* Exercise goal *
The data is to be repeated exactly, with the images removed.

* Supplied data *
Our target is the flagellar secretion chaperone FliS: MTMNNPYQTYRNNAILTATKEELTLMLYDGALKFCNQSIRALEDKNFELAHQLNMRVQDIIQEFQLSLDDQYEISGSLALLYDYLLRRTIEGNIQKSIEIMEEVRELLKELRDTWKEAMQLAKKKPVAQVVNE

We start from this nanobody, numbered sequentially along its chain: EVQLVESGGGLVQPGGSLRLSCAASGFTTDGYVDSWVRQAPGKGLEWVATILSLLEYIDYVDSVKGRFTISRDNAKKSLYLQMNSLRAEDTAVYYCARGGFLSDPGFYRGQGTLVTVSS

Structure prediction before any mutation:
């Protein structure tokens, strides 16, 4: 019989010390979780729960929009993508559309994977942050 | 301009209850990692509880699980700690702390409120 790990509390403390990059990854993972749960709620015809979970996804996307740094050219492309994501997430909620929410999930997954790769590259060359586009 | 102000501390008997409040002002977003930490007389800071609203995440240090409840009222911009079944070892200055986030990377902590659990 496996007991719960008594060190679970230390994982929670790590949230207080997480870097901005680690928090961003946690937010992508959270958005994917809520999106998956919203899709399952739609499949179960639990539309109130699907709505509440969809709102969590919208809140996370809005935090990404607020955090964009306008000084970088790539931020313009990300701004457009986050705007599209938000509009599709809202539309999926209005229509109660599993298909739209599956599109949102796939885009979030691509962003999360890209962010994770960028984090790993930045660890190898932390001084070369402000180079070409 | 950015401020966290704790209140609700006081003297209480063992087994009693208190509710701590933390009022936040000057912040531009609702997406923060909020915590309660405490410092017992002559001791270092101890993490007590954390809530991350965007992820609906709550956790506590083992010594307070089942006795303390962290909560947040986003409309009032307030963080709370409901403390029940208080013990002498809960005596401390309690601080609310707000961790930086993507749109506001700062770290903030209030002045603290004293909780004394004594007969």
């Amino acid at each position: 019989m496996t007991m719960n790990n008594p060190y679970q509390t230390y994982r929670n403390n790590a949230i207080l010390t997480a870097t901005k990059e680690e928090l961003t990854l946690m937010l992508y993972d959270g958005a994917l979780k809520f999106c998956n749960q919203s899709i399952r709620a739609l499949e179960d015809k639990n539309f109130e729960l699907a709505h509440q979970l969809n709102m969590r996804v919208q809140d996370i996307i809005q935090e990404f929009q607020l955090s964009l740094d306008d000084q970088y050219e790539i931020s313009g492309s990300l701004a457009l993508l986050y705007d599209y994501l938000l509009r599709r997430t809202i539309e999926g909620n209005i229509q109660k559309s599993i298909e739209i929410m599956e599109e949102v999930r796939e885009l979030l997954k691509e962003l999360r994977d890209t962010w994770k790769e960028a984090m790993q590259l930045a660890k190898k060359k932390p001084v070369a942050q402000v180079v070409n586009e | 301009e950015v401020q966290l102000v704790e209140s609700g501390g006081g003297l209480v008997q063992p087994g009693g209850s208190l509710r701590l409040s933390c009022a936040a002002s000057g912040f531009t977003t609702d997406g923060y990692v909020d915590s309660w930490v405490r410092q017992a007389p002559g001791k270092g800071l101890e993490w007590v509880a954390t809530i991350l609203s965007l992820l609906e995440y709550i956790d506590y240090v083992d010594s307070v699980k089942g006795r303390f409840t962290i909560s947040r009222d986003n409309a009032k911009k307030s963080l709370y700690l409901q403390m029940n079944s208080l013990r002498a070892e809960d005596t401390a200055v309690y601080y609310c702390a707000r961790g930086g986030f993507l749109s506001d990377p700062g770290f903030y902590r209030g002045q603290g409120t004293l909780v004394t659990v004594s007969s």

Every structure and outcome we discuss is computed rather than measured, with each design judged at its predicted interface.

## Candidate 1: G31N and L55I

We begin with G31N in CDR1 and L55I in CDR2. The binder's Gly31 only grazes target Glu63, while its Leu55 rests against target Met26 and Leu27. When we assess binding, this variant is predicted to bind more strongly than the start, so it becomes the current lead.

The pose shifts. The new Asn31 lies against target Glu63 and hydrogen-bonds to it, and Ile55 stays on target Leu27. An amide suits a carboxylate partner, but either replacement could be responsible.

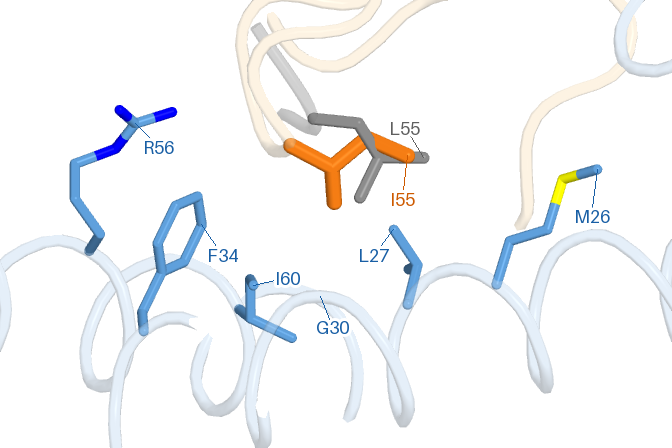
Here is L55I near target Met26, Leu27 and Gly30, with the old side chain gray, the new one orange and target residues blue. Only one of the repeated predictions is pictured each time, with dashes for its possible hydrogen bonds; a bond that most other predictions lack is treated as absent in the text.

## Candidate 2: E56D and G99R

* Exercise result *
Our target is the flagellar secretion chaperone FliS: MTMNNPYQTYRNNAILTATKEELTLMLYDGALKFCNQSIRALEDKNFELAHQLNMRVQDIIQEFQLSLDDQYEISGSLALLYDYLLRRTIEGNIQKSIEIMEEVRELLKELRDTWKEAMQLAKKKPVAQVVNE

We start from this nanobody, numbered sequentially along its chain: EVQLVESGGGLVQPGGSLRLSCAASGFTTDGYVDSWVRQAPGKGLEWVATILSLLEYIDYVDSVKGRFTISRDNAKKSLYLQMNSLRAEDTAVYYCARGGFLSDPGFYRGQGTLVTVSS

Structure prediction before any mutation:
């Protein structure tokens, strides 16, 4: 019989010390979780729960929009993508559309994977942050 | 301009209850990692509880699980700690702390409120 790990509390403390990059990854993972749960709620015809979970996804996307740094050219492309994501997430909620929410999930997954790769590259060359586009 | 102000501390008997409040002002977003930490007389800071609203995440240090409840009222911009079944070892200055986030990377902590659990 496996007991719960008594060190679970230390994982929670790590949230207080997480870097901005680690928090961003946690937010992508959270958005994917809520999106998956919203899709399952739609499949179960639990539309109130699907709505509440969809709102969590919208809140996370809005935090990404607020955090964009306008000084970088790539931020313009990300701004457009986050705007599209938000509009599709809202539309999926209005229509109660599993298909739209599956599109949102796939885009979030691509962003999360890209962010994770960028984090790993930045660890190898932390001084070369402000180079070409 | 950015401020966290704790209140609700006081003297209480063992087994009693208190509710701590933390009022936040000057912040531009609702997406923060909020915590309660405490410092017992002559001791270092101890993490007590954390809530991350965007992820609906709550956790506590083992010594307070089942006795303390962290909560947040986003409309009032307030963080709370409901403390029940208080013990002498809960005596401390309690601080609310707000961790930086993507749109506001700062770290903030209030002045603290004293909780004394004594007969």
């Amino acid at each position: 019989m496996t007991m719960n790990n008594p060190y679970q509390t230390y994982r929670n403390n790590a949230i207080l010390t997480a870097t901005k990059e680690e928090l961003t990854l946690m937010l992508y993972d959270g958005a994917l979780k809520f999106c998956n749960q919203s899709i399952r709620a739609l499949e179960d015809k639990n539309f109130e729960l699907a709505h509440q979970l969809n709102m969590r996804v919208q809140d996370i996307i809005q935090e990404f929009q607020l955090s964009l740094d306008d000084q970088y050219e790539i931020s313009g492309s990300l701004a457009l993508l986050y705007d599209y994501l938000l509009r599709r997430t809202i539309e999926g909620n209005i229509q109660k559309s599993i298909e739209i929410m599956e599109e949102v999930r796939e885009l979030l997954k691509e962003l999360r994977d890209t962010w994770k790769e960028a984090m790993q590259l930045a660890k190898k060359k932390p001084v070369a942050q402000v180079v070409n586009e | 301009e950015v401020q966290l102000v704790e209140s609700g501390g006081g003297l209480v008997q063992p087994g009693g209850s208190l509710r701590l409040s933390c009022a936040a002002s000057g912040f531009t977003t609702d997406g923060y990692v909020d915590s309660w930490v405490r410092q017992a007389p002559g001791k270092g800071l101890e993490w007590v509880a954390t809530i991350l609203s965007l992820l609906e995440y709550i956790d506590y240090v083992d010594s307070v699980k089942g006795r303390f409840t962290i909560s947040r009222d986003n409309a009032k911009k307030s963080l709370y700690l409901q403390m029940n079944s208080l013990r002498a070892e809960d005596t401390a200055v309690y601080y609310c702390a707000r961790g930086g986030f993507l749109s506001d990377p700062g770290f903030y902590r209030g002045q603290g409120t004293l909780v004394t659990v004594s007969s």

Every structure and outcome we discuss is computed rather than measured, with each design judged at its predicted interface.

## Candidate 1: G31N and L55I

We begin with G31N in CDR1 and L55I in CDR2. The binder's Gly31 only grazes target Glu63, while its Leu55 rests against target Met26 and Leu27. When we assess binding, this variant is predicted to bind more strongly than the start, so it becomes the current lead.

The pose shifts. The new Asn31 lies against target Glu63 and hydrogen-bonds to it, and Ile55 stays on target Leu27. An amide suits a carboxylate partner, but either replacement could be responsible.

Here is L55I near target Met26, Leu27 and Gly30, with the old side chain gray, the new one orange and target residues blue. Only one of the repeated predictions is pictured each time, with dashes for its possible hydrogen bonds; a bond that most other predictions lack is treated as absent in the text.

## Candidate 2: E56D and G99R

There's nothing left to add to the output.